Temperature-Controlled Drawers Are Too Warm

• Check control settings.

• Check the freezer control; it may be set too low.

• Check that the drawer is not improperly positioned.

Troubleshooting Sealed-System Problems

If you suspect a sealed-system malfunction, be sure to check all external factors first.

These include:

• Thermostats

• Compressor

• Relay and overload on the compressor

• Interior lights

• Evaporator and condenser fans

• Timers

• Refrigerator/freezer getting good air circulation

• Food loaded in the refrigerator/freezer properly

• Check if heat exchanger has separated

• Check the wiring harness

After eliminating all of these external factors, you will systematically check the sealed system. This is accomplished by comparing the conditions found in a normally operating refrigerator/freezer. These conditions are:

• Refrigerator/freezer storage temperature

• Wattage

• Condenser temperature

• Evaporator inlet sound (gurgle, hiss, etc.)

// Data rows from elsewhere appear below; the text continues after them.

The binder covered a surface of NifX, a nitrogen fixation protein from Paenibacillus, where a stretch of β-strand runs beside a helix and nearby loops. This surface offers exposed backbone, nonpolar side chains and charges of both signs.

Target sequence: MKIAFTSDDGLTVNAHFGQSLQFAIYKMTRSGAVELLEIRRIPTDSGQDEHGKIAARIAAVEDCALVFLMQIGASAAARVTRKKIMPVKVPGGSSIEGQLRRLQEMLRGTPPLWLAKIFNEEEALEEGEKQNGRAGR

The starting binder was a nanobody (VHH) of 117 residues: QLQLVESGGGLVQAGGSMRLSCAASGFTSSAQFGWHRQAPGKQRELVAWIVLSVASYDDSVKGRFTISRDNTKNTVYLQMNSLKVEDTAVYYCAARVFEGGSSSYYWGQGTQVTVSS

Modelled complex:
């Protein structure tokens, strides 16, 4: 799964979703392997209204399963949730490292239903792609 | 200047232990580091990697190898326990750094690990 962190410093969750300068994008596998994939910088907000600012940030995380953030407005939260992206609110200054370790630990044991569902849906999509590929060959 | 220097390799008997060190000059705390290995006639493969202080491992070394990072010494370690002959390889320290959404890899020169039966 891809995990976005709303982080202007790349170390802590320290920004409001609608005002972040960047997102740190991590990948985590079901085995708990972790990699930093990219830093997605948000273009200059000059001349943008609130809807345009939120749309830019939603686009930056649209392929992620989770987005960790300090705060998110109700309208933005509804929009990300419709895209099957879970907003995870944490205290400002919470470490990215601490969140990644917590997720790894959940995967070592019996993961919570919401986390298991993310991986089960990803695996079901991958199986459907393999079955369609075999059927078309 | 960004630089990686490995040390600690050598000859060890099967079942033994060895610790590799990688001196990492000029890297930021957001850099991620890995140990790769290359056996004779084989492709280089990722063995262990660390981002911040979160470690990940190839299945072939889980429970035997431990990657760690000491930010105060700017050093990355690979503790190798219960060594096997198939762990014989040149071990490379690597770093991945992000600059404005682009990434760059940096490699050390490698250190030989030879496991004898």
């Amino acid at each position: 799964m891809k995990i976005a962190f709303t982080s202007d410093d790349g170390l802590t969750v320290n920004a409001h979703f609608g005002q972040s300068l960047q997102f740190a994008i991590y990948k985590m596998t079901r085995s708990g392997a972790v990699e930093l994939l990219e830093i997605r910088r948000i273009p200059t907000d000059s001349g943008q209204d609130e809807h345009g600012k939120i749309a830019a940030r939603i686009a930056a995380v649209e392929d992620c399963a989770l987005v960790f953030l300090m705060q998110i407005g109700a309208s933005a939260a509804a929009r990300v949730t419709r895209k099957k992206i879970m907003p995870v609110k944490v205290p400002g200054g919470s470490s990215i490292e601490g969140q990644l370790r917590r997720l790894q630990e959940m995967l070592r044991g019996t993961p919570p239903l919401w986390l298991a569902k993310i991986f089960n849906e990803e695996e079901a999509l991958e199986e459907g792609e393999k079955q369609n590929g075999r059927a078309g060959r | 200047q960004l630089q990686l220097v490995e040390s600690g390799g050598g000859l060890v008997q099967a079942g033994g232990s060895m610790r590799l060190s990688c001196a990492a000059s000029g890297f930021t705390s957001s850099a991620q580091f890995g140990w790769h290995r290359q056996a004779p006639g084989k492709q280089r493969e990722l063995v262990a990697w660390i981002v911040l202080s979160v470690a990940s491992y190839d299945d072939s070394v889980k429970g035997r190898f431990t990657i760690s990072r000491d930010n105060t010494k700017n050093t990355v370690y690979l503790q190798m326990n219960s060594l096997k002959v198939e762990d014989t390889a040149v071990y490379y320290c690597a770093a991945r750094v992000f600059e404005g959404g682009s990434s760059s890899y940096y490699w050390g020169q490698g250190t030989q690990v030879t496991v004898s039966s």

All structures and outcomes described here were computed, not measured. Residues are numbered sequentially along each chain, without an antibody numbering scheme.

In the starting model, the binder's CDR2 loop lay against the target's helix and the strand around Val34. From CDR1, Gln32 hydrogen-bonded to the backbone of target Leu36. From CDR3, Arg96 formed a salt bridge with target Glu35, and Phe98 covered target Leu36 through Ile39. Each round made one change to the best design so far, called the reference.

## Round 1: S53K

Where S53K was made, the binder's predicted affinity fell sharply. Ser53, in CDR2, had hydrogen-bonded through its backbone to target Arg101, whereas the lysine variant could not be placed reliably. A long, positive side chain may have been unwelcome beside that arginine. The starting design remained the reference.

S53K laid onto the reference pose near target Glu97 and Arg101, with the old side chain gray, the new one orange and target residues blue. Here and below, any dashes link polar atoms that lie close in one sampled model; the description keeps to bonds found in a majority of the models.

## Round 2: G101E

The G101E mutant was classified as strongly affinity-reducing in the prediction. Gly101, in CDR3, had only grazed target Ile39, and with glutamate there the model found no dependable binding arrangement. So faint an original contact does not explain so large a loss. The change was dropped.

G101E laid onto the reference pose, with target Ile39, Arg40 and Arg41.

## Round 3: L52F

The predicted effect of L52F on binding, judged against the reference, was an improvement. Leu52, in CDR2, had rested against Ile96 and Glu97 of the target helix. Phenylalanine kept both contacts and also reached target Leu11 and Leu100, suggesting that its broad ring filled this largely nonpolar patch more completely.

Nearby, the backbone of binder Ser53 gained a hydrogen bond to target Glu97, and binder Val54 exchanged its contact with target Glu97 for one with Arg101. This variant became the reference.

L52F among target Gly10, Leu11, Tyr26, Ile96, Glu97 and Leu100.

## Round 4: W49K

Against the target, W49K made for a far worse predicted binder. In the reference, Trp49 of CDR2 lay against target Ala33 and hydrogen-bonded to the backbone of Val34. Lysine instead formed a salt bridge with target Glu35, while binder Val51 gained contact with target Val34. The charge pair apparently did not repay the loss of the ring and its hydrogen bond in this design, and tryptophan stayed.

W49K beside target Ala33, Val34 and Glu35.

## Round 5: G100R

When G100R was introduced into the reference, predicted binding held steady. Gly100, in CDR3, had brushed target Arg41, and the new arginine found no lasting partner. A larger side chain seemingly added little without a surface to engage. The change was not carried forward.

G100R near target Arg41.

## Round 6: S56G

• Evaporator frost pattern

• High-side pressure⁵

• Low-side pressure⁵

• Pressure equalization time

One thing to keep in mind is that no single indicator is conclusive proof that a particular sealed-system problem exists. Rather, it is a combination of findings that must be used to definitely pinpoint the exact problem.

Refrigerant Leak

The following symptoms may indicate there is a refrigerant leak in the sealed system:

• Temperatures in the storage area are below normal.

• The wattage and amperage are below normal, as indicated on the model/serial plate.

• The condenser coil will be cool to the touch at the last pass or even as far as midway through the coil.

• At the evaporator coil, you will hear a gurgling noise, a hissing noise, or possibly an intermittent hissing or gurgling noise.

• When the evaporator coil cover is removed, the evaporator coil will show a receded frost pattern.

• The high- and low-side pressures will be below normal.⁵

• The pressure equalization time might be normal or shorter than normal.

Overcharged Refrigerator

If the sealed system is overcharged, the symptoms are:

• The storage temperature will be higher than normal.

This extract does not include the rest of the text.